─── DATASET ENTRIES ───

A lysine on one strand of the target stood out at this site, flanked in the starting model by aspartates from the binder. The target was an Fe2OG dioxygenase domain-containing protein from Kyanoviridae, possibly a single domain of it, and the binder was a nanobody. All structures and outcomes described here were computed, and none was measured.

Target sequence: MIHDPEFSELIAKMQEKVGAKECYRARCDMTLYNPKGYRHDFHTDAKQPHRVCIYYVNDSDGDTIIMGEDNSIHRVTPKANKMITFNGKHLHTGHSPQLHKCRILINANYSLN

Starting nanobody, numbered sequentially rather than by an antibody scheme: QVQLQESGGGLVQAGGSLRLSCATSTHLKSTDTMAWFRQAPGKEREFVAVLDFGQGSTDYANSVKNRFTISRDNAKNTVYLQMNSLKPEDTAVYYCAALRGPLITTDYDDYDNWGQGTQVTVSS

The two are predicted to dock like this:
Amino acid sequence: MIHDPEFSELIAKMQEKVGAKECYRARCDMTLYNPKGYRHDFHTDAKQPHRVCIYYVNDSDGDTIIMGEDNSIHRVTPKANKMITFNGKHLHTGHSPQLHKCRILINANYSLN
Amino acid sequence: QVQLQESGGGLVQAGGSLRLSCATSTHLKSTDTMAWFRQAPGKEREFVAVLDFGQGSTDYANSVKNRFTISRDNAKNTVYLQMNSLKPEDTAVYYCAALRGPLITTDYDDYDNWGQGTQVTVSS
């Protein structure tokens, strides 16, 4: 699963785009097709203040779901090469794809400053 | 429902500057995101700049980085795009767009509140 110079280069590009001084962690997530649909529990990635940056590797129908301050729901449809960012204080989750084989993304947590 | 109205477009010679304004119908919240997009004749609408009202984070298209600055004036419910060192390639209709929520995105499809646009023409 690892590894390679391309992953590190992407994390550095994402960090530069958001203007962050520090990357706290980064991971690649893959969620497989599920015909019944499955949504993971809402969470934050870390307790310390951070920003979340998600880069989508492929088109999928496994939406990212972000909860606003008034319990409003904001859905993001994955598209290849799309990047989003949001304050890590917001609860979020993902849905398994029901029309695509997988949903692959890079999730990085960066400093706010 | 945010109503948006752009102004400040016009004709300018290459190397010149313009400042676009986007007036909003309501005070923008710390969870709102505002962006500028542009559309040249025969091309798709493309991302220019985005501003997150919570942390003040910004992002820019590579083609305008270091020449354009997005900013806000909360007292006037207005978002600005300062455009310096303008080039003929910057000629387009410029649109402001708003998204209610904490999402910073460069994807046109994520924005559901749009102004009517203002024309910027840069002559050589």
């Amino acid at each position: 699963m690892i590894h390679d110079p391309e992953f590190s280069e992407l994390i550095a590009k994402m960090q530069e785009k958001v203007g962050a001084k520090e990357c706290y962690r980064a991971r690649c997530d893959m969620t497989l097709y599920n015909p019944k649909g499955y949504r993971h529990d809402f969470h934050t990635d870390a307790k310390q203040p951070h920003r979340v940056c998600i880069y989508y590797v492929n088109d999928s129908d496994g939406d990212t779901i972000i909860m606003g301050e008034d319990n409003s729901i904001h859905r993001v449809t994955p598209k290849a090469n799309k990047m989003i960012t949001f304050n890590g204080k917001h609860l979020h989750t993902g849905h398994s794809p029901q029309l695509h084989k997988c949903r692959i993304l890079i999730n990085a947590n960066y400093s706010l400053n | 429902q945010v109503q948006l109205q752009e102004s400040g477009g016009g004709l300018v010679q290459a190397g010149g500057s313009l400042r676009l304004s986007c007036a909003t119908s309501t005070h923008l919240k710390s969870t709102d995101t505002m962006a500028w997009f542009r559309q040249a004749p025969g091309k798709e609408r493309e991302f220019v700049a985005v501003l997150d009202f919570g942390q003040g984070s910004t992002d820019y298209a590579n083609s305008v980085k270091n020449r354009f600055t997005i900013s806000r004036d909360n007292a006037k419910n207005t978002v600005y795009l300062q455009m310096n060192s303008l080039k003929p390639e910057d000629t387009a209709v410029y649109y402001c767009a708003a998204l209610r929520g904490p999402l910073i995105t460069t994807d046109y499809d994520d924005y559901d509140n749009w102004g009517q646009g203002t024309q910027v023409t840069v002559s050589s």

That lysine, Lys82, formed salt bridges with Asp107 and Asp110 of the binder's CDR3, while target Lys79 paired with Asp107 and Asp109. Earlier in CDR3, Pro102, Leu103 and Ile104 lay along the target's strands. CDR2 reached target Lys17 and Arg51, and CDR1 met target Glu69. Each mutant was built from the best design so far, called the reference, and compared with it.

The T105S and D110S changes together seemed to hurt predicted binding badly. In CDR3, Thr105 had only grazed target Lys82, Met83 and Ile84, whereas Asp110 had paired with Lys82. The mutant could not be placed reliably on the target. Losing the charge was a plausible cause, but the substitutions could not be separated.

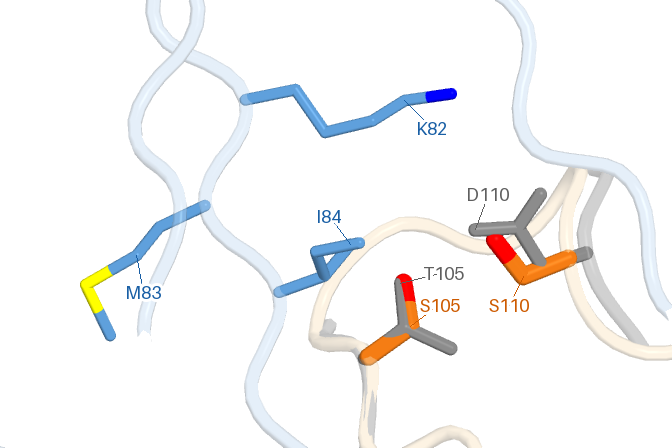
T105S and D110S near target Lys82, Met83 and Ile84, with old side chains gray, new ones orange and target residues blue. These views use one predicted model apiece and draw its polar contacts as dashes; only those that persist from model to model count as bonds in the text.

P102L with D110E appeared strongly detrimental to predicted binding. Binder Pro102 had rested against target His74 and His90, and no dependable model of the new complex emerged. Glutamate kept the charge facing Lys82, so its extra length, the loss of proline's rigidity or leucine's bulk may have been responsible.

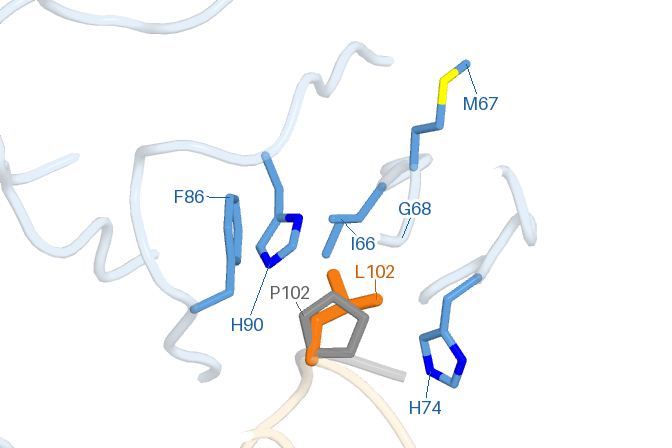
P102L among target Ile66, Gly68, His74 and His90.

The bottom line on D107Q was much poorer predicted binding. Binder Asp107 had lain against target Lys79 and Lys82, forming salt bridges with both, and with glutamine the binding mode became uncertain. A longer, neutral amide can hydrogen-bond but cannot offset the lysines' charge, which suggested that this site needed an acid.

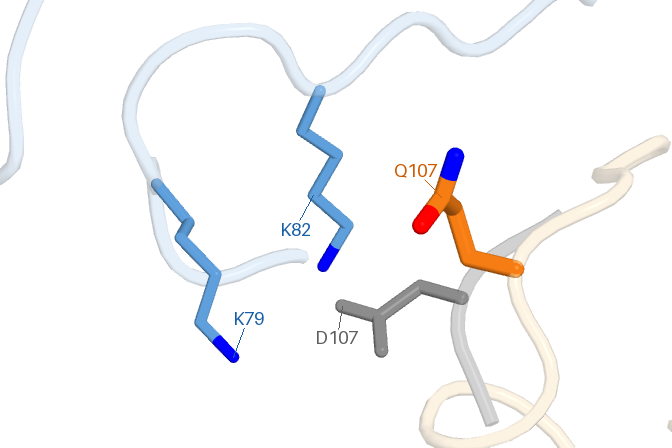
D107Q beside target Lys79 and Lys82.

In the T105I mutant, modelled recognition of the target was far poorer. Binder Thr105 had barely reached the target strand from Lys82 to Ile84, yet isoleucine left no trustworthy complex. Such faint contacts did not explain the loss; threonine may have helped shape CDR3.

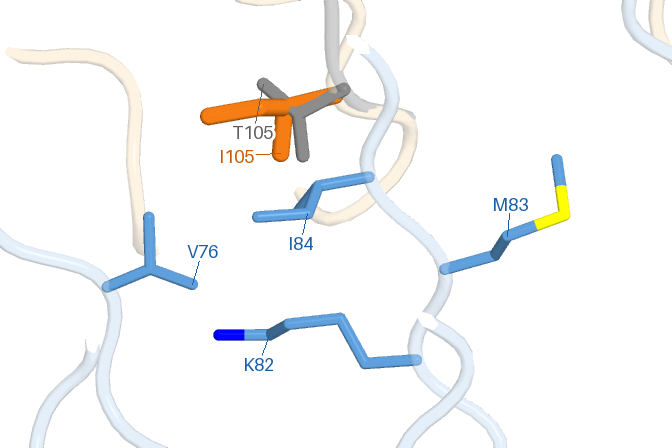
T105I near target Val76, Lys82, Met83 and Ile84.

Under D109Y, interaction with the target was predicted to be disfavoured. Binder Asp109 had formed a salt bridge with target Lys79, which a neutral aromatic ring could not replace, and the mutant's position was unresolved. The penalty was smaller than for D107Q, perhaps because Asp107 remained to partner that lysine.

───
─── DATASET ENTRIES ───

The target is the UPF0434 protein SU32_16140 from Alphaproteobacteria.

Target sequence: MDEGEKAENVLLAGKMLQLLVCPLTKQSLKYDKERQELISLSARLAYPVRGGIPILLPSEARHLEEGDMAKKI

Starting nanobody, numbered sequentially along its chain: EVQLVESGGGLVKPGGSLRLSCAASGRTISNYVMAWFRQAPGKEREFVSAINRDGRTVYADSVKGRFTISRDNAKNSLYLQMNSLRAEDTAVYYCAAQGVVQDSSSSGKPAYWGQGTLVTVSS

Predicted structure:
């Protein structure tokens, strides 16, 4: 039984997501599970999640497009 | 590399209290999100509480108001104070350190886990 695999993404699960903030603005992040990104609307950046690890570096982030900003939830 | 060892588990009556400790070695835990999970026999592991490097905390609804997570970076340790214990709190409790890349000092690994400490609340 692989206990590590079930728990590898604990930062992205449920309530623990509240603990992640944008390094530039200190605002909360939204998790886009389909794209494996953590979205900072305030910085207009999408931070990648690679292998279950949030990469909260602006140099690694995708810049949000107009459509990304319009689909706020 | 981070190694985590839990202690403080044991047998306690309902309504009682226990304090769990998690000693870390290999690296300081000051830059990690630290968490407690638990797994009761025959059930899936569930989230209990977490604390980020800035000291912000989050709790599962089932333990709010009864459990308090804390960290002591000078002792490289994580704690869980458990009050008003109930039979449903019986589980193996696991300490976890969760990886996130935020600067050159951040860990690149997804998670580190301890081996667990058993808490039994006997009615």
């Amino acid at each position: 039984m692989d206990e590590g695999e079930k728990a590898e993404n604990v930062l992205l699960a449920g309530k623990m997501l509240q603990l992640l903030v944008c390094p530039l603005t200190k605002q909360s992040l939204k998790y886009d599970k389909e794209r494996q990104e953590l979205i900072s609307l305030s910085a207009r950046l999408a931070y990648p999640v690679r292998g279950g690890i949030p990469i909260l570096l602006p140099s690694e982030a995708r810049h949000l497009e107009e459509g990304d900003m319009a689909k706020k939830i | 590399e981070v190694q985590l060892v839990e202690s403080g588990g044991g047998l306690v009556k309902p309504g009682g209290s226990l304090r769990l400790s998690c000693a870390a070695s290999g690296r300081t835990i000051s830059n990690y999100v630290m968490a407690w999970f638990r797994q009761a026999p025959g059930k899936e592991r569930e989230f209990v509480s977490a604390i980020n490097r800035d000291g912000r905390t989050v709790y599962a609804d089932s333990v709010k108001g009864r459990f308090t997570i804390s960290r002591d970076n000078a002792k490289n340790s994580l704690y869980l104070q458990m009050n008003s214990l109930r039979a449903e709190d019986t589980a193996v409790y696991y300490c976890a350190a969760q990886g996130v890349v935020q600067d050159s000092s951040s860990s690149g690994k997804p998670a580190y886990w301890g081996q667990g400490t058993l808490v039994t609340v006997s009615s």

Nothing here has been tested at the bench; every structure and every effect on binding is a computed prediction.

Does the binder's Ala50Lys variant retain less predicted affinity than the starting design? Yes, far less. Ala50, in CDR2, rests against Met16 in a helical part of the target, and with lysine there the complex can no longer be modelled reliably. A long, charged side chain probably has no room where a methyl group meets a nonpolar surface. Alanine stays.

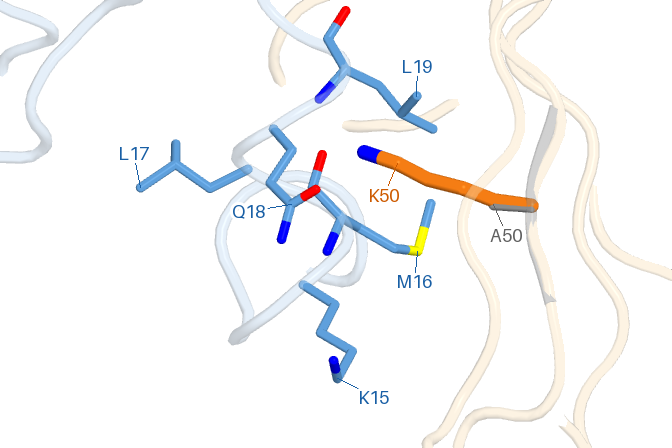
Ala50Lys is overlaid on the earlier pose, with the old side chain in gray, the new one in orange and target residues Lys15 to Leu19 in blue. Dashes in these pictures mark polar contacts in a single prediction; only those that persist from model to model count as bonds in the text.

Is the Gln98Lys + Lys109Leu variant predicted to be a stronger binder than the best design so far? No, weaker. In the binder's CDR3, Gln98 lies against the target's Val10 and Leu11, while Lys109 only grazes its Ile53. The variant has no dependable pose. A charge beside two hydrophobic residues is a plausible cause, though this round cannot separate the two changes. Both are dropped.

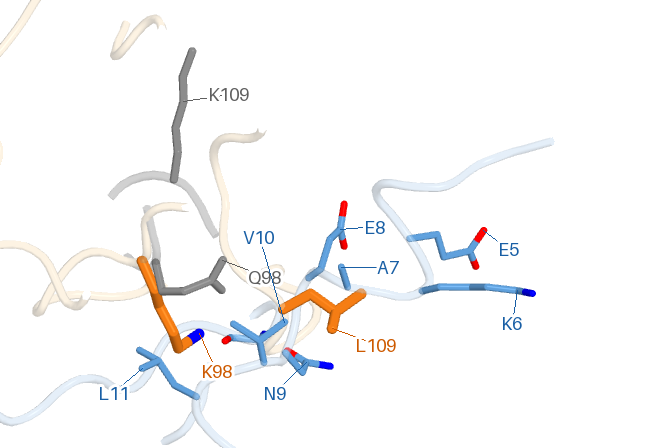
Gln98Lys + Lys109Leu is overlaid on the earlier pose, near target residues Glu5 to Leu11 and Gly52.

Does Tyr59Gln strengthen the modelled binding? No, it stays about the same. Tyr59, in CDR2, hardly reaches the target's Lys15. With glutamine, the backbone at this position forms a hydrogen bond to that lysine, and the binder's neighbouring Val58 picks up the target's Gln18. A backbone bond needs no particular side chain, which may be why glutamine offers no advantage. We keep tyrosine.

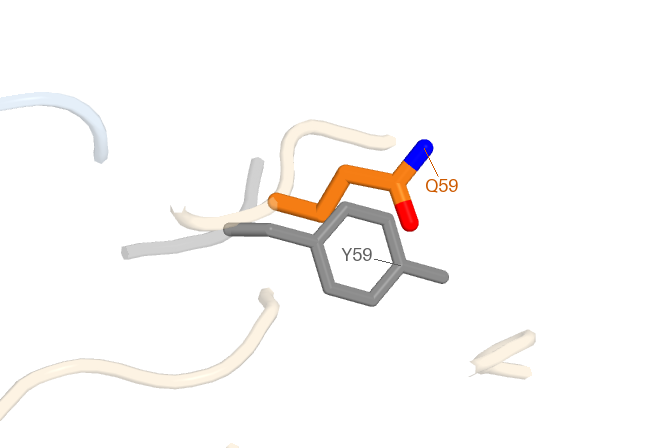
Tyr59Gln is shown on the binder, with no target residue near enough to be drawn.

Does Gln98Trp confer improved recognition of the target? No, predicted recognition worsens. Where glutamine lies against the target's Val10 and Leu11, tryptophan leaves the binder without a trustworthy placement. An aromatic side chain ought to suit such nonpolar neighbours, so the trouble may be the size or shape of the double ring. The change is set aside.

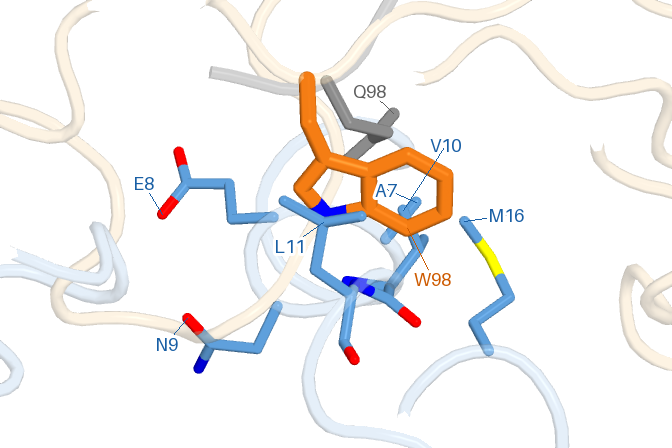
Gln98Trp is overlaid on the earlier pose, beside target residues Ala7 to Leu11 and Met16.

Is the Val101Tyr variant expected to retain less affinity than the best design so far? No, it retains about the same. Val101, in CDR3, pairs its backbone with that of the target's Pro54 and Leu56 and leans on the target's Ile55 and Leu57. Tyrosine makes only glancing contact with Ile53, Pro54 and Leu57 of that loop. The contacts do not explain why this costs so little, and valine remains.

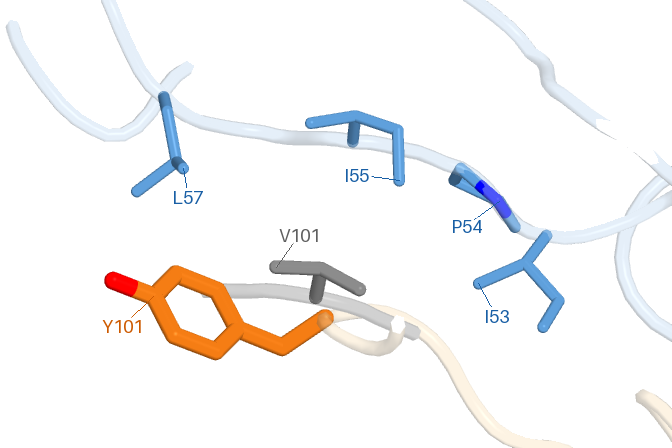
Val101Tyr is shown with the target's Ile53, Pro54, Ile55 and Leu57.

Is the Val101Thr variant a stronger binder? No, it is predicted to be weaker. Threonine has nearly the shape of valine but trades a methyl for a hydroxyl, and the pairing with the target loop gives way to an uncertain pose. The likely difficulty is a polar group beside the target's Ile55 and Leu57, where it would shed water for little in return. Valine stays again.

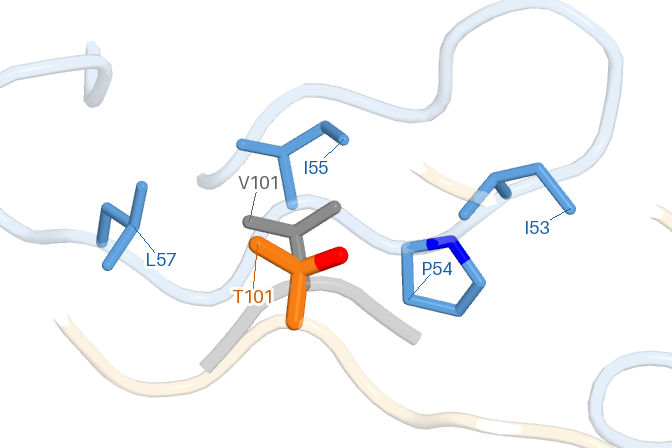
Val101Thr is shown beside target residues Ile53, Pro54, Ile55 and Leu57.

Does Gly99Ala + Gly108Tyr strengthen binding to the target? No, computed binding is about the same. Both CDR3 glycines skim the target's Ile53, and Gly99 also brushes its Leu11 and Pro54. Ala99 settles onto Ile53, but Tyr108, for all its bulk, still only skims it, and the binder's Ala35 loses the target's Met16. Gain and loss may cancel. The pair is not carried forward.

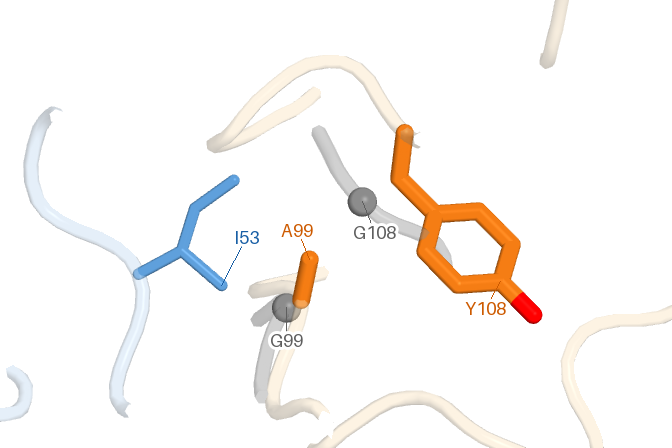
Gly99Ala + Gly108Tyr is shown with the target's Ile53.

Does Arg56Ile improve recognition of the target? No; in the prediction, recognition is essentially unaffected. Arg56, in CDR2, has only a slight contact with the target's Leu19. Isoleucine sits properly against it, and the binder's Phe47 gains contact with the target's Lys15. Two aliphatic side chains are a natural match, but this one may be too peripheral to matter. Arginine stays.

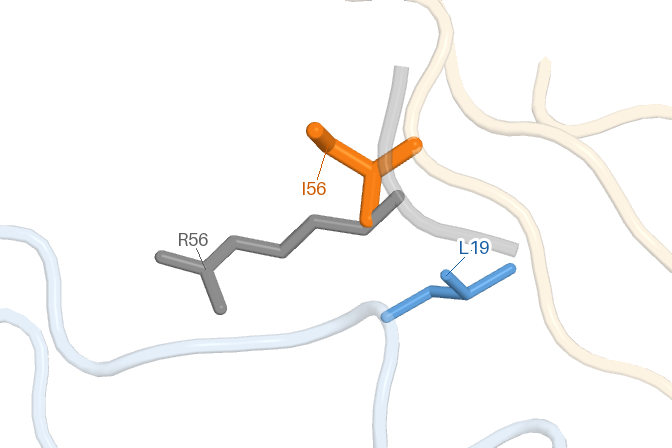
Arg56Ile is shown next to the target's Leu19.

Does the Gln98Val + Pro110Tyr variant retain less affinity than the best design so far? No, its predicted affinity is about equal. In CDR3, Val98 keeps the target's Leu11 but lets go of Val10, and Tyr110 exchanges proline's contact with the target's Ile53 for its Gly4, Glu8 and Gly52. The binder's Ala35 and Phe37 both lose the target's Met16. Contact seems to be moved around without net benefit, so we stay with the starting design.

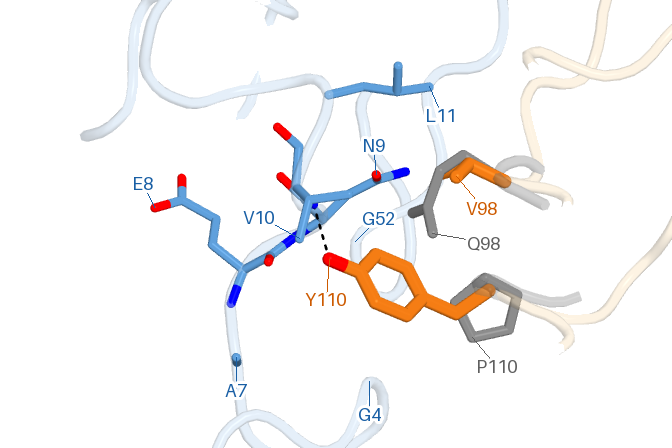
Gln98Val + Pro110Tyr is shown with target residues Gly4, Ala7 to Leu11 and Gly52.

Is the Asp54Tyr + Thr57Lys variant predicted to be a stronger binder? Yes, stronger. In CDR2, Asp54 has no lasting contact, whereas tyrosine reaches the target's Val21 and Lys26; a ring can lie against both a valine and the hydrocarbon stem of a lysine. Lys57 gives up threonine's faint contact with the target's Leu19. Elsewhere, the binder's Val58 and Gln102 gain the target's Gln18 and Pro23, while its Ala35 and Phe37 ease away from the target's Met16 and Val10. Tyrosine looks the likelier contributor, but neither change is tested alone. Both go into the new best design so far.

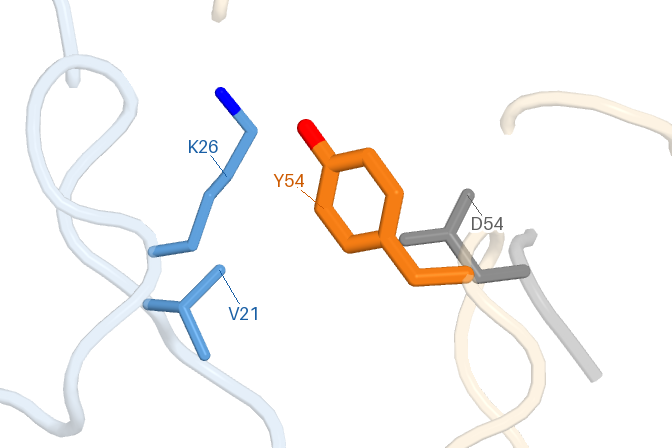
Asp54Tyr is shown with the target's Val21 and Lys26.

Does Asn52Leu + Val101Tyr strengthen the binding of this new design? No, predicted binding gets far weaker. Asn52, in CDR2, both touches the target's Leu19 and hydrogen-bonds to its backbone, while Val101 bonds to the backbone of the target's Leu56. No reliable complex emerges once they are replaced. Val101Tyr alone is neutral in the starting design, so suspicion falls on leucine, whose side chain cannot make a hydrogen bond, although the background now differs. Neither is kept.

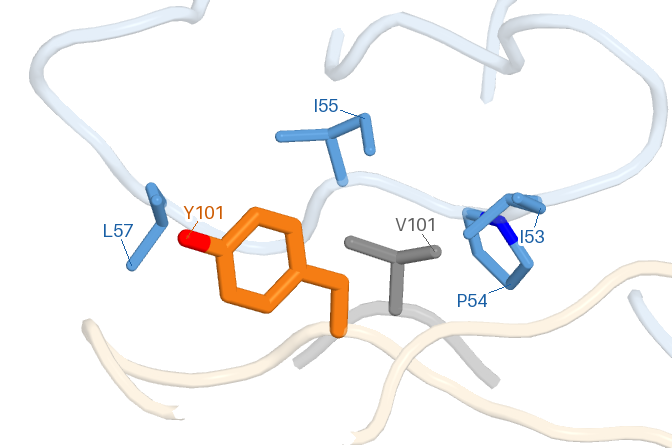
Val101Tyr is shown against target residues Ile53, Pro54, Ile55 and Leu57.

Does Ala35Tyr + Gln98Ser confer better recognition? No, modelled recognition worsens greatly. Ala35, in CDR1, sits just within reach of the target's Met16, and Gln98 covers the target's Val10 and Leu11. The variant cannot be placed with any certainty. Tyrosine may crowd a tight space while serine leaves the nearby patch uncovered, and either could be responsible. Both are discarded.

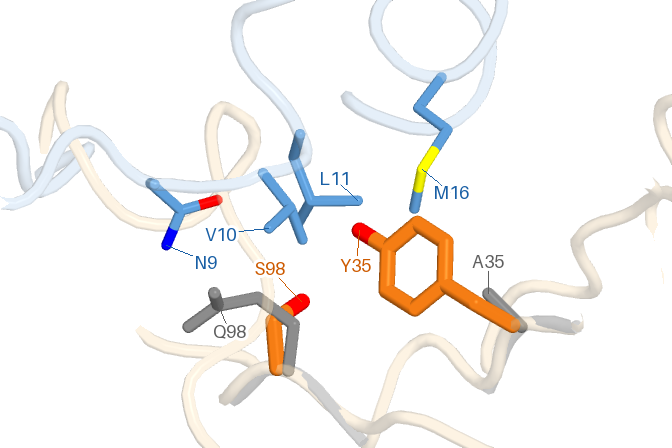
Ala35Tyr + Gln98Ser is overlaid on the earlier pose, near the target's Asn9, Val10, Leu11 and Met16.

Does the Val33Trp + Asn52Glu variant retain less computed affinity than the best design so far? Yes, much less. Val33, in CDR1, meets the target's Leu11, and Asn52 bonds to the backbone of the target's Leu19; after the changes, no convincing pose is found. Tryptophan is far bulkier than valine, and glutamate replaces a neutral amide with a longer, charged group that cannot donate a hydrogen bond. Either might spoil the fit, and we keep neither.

───

WORK TO COMPLETE: Every line above with the string "complex" in it needs to be copied.

TASK SOLUTION:
P102L with D110E appeared strongly detrimental to predicted binding. Binder Pro102 had rested against target His74 and His90, and no dependable model of the new complex emerged. Glutamate kept the charge facing Lys82, so its extra length, the loss of proline's rigidity or leucine's bulk may have been responsible.
In the T105I mutant, modelled recognition of the target was far poorer. Binder Thr105 had barely reached the target strand from Lys82 to Ile84, yet isoleucine left no trustworthy complex. Such faint contacts did not explain the loss; threonine may have helped shape CDR3.
Does the binder's Ala50Lys variant retain less predicted affinity than the starting design? Yes, far less. Ala50, in CDR2, rests against Met16 in a helical part of the target, and with lysine there the complex can no longer be modelled reliably. A long, charged side chain probably has no room where a methyl group meets a nonpolar surface. Alanine stays.
Does Asn52Leu + Val101Tyr strengthen the binding of this new design? No, predicted binding gets far weaker. Asn52, in CDR2, both touches the target's Leu19 and hydrogen-bonds to its backbone, while Val101 bonds to the backbone of the target's Leu56. No reliable complex emerges once they are replaced. Val101Tyr alone is neutral in the starting design, so suspicion falls on leucine, whose side chain cannot make a hydrogen bond, although the background now differs. Neither is kept.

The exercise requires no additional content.